Is It Time for You to Light a Way?
The forces of darkness have descended and you, a Guardian, must venture out and destroy the dark beings with your magical powers and radiating goodness.
If you were to search for this term on the computer at the front desk of the library of video games there would be ten thousand results. A radical take on the mythology of light and dark Light a Way is not.
But it's original in other ways. Playing as a little girl, you have to destroy an endless succession of evil blobs to earn points to spend on upgrading your character and acquiring new creatures to add to your party. These magical creatures drift and float around you like colorful, deadly lanterns.
The further you get, the more powerful you become, but the monsters you encounter become more resilient too, placing you in a magic-fuelled arms race with the forces of evil.
Playing as a little girl, you have to destroy an endless succession of evil blobs to earn points to spend on upgrading your character and acquiring new creatures to add to your party.
The Good
Light a Way is beautiful, from the polished text-free comic book intro to the artsy in-game visuals. The light and dark motif allows for a gorgeous ethereal aesthetic where fairies and lumis dance around like colorful fireflies, shooting out beams of light at your enemies.
It's also packed with lots of other great stuff. As you progress, you'll unlock and obtain different staffs, spells, runes, fairies, and more. Additionally, at any given moment there are items for you to upgrade with the points that you extract from whichever dark creator you happen to be defeating at the time. There are also achievements and daily rewards to claim whenever you can find a moment amid the carnage.
But Light a Way's biggest pro is the way it takes an established mobile genre - the casual ARPG - and mashes it together with another established genre - the cookie clicker - to create something original.
Most ARPGs give you the option of either hacking and slashing by yourself or letting the AI complete levels for you, indicating that combat is not particularly relevant in games that are really about the upgrade loop. Light a Way is a clever halfway house, giving a sense of tactile involvement in the action but in the most streamlined possible way. It's pretty clever.
The Bad
Of course, not everybody rates cookie clickers, and if you're the sort of person who just doesn't see the point in repeatedly tapping on the screen - something a dog could realistically be trained to do - then Light a Way probably won't impress you.
And once you realize that the blobs you're attacking don't fight back, but just sit there and take a beating until they die, Light a Way loses its sense of jeopardy. At first, you'll frantically race to apply upgrades during bouts to boost your powers, but after a while, you'll realize that you can do your magical upgrade admin at your leisure while your opponent patiently waits to be slaughtered.

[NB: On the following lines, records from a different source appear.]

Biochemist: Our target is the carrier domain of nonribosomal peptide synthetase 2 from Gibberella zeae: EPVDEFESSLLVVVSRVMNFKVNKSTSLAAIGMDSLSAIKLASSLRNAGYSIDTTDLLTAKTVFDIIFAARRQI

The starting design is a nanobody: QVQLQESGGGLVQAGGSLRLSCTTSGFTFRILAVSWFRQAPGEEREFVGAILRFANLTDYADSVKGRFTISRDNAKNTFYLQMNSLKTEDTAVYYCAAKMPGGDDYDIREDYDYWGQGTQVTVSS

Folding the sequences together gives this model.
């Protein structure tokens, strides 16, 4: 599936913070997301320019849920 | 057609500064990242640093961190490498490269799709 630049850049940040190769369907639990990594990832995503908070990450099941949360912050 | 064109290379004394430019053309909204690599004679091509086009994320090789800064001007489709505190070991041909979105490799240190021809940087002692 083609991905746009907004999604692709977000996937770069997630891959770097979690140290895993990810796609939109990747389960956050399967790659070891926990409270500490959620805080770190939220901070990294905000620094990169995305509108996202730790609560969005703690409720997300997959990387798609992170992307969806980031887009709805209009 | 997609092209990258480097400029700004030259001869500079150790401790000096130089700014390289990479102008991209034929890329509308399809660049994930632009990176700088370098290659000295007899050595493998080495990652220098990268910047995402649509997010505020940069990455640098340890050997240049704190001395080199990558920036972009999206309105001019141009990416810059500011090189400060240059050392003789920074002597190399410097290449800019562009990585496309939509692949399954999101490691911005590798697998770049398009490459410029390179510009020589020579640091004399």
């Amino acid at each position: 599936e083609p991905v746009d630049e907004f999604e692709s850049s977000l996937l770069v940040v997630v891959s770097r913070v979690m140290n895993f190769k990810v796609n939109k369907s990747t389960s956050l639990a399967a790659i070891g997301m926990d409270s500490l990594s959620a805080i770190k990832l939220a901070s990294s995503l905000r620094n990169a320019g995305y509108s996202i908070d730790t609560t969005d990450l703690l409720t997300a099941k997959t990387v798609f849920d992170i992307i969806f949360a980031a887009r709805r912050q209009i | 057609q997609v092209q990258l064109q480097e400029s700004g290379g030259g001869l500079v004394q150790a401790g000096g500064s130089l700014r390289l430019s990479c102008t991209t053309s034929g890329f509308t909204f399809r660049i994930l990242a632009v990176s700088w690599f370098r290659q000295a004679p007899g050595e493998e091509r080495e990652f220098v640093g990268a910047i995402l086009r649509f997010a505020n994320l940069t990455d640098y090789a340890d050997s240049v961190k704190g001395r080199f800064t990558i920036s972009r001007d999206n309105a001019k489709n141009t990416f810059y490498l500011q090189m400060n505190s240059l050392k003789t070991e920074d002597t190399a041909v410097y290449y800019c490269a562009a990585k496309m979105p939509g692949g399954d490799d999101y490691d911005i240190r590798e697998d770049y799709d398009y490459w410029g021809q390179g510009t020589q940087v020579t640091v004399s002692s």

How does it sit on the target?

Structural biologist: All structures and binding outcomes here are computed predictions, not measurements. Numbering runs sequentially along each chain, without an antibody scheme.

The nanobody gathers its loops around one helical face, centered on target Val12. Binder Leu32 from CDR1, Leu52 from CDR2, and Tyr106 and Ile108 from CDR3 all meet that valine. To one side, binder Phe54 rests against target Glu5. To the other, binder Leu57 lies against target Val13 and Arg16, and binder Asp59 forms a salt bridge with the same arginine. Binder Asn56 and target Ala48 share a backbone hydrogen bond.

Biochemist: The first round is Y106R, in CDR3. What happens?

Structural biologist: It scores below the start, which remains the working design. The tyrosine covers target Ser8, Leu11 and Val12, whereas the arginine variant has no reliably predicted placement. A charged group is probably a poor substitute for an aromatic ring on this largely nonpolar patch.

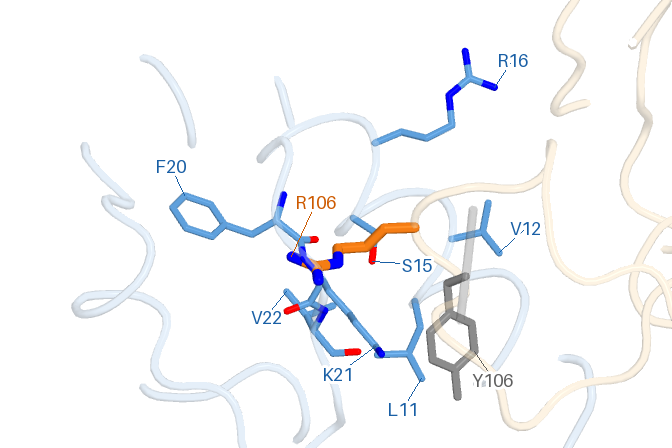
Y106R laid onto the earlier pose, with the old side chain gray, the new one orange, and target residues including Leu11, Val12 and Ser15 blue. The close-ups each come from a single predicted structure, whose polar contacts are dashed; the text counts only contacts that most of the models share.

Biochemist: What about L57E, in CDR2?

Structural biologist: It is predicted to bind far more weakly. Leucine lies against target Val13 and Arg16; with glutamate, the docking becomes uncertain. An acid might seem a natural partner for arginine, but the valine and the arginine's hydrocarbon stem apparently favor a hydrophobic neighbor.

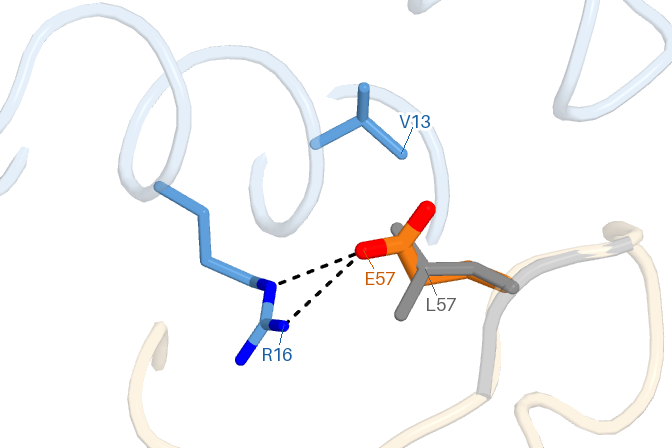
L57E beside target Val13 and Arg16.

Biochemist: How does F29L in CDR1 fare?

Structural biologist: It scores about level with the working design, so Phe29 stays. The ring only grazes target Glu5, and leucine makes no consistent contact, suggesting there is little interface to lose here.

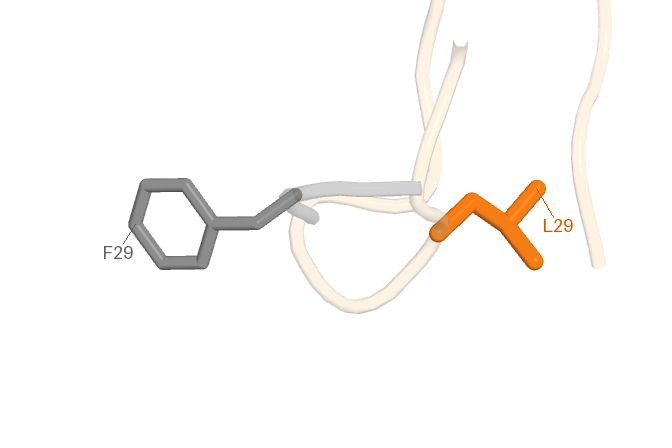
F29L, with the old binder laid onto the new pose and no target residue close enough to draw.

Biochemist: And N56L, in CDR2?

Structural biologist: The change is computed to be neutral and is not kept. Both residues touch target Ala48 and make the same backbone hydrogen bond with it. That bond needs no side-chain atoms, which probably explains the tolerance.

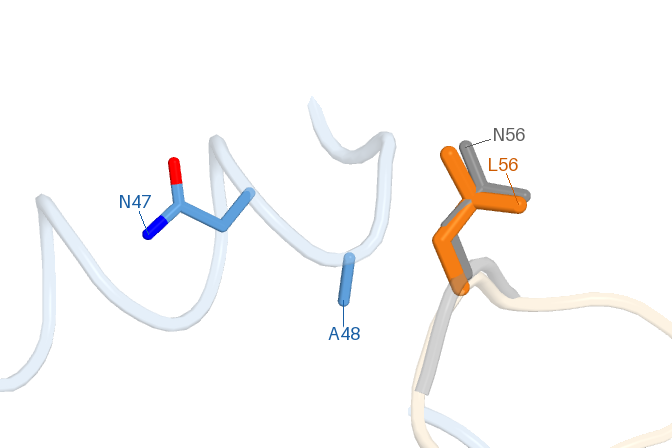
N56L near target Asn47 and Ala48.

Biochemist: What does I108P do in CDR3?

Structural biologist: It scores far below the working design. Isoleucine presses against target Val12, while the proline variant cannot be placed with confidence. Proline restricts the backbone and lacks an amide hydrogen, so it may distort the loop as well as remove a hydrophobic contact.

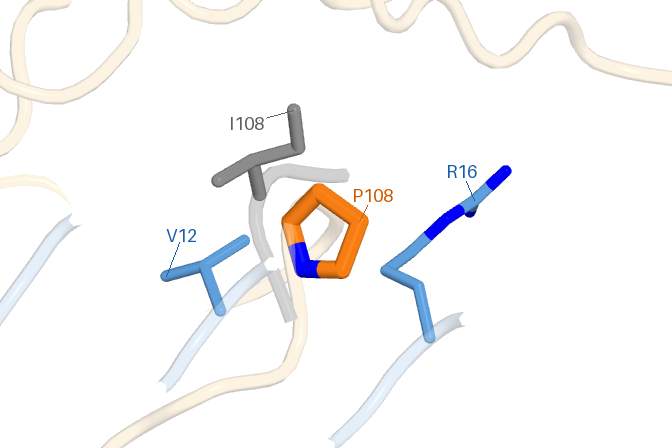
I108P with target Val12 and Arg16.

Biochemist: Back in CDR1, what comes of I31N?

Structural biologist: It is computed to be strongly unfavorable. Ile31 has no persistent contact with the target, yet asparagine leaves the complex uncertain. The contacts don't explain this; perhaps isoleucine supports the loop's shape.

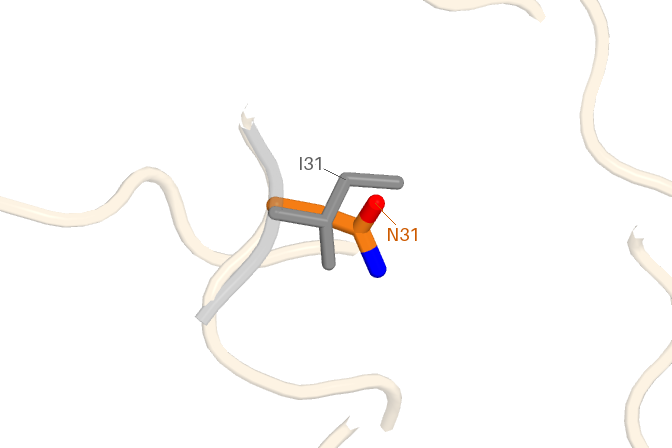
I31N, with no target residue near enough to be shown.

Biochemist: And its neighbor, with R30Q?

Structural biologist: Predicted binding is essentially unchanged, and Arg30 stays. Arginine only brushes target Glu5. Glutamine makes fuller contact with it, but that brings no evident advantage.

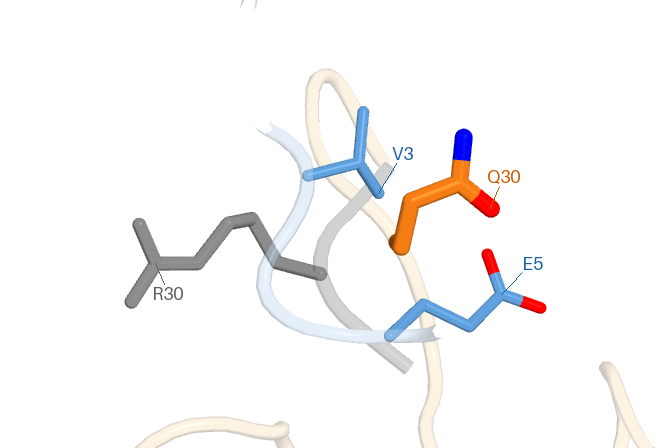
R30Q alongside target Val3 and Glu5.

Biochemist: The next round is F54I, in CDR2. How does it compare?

Again, this won't bother you if you buy into the whole cookie clicker thing. However, if you're expecting something more conventional you may end up disappointed.
The Verdict
Light a Way is a gorgeous ARPG with a distinctive, charming aesthetic. Developer Appxplore has cleverly taken a gameplay mechanic that's more about the thrill of upgrading than it is about the fighting, and stripped the action back to its minimal viable state, while still giving the player a palpable sense of involvement in the fights.
This makes for a decidedly casual take on the ARPG genre, with very little in the way of challenge. As long as you keep tapping, applying the upgrades that rapidly become available, unlock the stuff you're prompted to open and claim the things you're led to claim, you'll cruise along until you finish the game or put it down.
If you're looking for a thrill ride or a challenge of any kind, look elsewhere. But if you're in the market for a pretty, chilled out, meditative experience to engage you in a pleasingly undemanding feedback loop for a while, Light a Way will fit the bill.